Environmental pollution has become a significant global concern due to its detrimental effects on public health. The integration of Artificial Intelligence (AI) with environmental monitoring systems offers a promising solution to assess and mitigate pollution-related health risks. This chapter explores the potential of AI in real-time health risk prediction, early warning systems, and personalized health assessments based on environmental pollutant data. By combining multi-source data from IoT sensors, health records, and environmental monitoring systems, AI-driven models can provide real-time insights into the health impacts of pollutants, forecast long-term health outcomes, and identify vulnerable populations. The chapter delves into the challenges of integrating heterogeneous data, ensuring data privacy, and creating explainable AI models for public health decision-making.
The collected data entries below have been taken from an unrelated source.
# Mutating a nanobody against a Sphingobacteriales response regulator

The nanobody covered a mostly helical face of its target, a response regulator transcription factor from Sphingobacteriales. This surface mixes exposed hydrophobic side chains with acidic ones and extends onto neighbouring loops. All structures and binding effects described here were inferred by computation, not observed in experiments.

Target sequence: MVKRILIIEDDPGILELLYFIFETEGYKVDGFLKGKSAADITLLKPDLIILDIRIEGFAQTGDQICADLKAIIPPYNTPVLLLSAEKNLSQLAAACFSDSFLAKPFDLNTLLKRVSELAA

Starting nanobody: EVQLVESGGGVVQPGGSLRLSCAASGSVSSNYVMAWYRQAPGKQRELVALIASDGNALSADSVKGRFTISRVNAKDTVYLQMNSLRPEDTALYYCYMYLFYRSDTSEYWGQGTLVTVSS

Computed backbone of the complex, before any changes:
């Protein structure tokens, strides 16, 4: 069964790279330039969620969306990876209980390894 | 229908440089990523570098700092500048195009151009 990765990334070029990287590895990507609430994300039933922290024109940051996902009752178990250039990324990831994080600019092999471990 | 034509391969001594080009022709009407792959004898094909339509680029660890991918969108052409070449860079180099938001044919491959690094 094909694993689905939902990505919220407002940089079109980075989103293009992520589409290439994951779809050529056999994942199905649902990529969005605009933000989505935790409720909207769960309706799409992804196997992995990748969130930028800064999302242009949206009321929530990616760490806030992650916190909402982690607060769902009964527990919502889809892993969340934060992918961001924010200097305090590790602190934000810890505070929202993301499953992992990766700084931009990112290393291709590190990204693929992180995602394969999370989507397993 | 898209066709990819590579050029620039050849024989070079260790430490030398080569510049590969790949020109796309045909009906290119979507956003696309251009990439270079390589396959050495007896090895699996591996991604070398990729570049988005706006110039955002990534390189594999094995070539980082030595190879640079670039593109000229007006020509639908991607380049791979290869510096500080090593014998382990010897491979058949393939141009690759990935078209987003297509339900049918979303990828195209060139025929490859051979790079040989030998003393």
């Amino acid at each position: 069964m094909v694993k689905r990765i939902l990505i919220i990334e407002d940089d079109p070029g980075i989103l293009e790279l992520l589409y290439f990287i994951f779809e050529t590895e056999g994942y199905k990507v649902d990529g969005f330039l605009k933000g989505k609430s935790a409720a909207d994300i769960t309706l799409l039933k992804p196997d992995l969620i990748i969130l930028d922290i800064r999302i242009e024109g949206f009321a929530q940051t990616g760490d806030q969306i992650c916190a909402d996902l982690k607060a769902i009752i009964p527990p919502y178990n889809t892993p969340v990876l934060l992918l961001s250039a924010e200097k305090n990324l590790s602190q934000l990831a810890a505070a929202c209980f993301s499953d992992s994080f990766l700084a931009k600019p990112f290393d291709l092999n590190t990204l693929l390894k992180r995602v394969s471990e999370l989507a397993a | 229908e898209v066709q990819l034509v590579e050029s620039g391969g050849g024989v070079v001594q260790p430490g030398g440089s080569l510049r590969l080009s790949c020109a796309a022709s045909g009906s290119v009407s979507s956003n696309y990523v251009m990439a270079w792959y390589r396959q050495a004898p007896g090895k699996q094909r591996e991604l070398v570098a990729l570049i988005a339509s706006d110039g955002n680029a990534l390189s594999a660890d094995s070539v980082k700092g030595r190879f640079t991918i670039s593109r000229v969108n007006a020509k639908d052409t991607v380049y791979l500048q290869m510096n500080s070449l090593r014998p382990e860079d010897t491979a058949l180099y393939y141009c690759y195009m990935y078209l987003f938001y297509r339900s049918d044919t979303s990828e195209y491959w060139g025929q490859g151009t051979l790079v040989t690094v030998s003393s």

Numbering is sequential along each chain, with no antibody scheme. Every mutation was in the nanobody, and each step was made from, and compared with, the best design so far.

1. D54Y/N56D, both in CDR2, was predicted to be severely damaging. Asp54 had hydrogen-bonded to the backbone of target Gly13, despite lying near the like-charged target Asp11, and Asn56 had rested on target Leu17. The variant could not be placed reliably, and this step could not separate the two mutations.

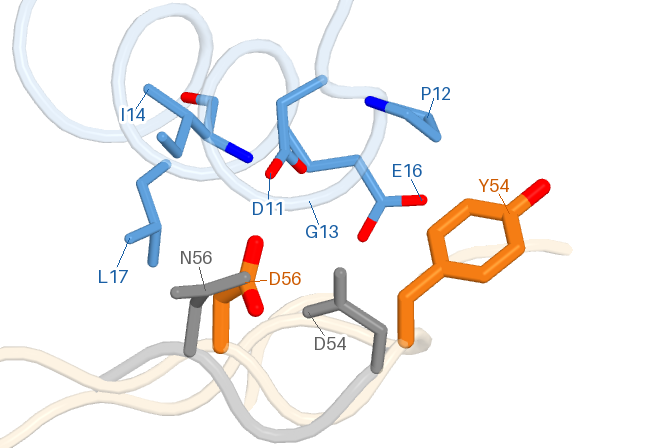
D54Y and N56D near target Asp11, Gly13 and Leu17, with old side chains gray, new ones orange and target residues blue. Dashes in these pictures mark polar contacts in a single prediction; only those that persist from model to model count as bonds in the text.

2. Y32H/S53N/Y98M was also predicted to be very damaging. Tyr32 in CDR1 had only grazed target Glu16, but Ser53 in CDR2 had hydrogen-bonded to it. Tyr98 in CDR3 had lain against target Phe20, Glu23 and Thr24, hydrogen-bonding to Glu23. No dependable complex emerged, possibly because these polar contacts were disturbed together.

Furthermore, it highlights the role of AI in improving the accuracy and efficiency of health surveillance systems, offering predictive capabilities to manage the dynamic nature of pollution and its effects on public health. Through case studies and real-world applications, this chapter demonstrates the transformative potential of AI in pollution-related health risk assessments, emphasizing its role in enhancing public health outcomes and informing policy decisions.

Introduction

Environmental pollution is an escalating global issue with significant ramifications for public health [1]. Air, water, and soil pollution, driven by rapid industrialization, urbanization, and increasing vehicular emissions, contribute to a range of health issues, including respiratory diseases, cardiovascular conditions, cancer, and neurological impairments [2]. In recent years, the scale and complexity of pollution-related health risks have grown exponentially, necessitating more advanced methods to monitor, predict, and manage these threats [3]. Traditional approaches to assessing pollution’s impact on human health, such as manual monitoring and static risk models, are insufficient for the dynamic and widespread nature of the problem [4]. The integration of Artificial Intelligence (AI) with environmental monitoring systems provides an opportunity to revolutionize pollution-related health risk assessments, enabling a more comprehensive and proactive approach to safeguarding public health [5].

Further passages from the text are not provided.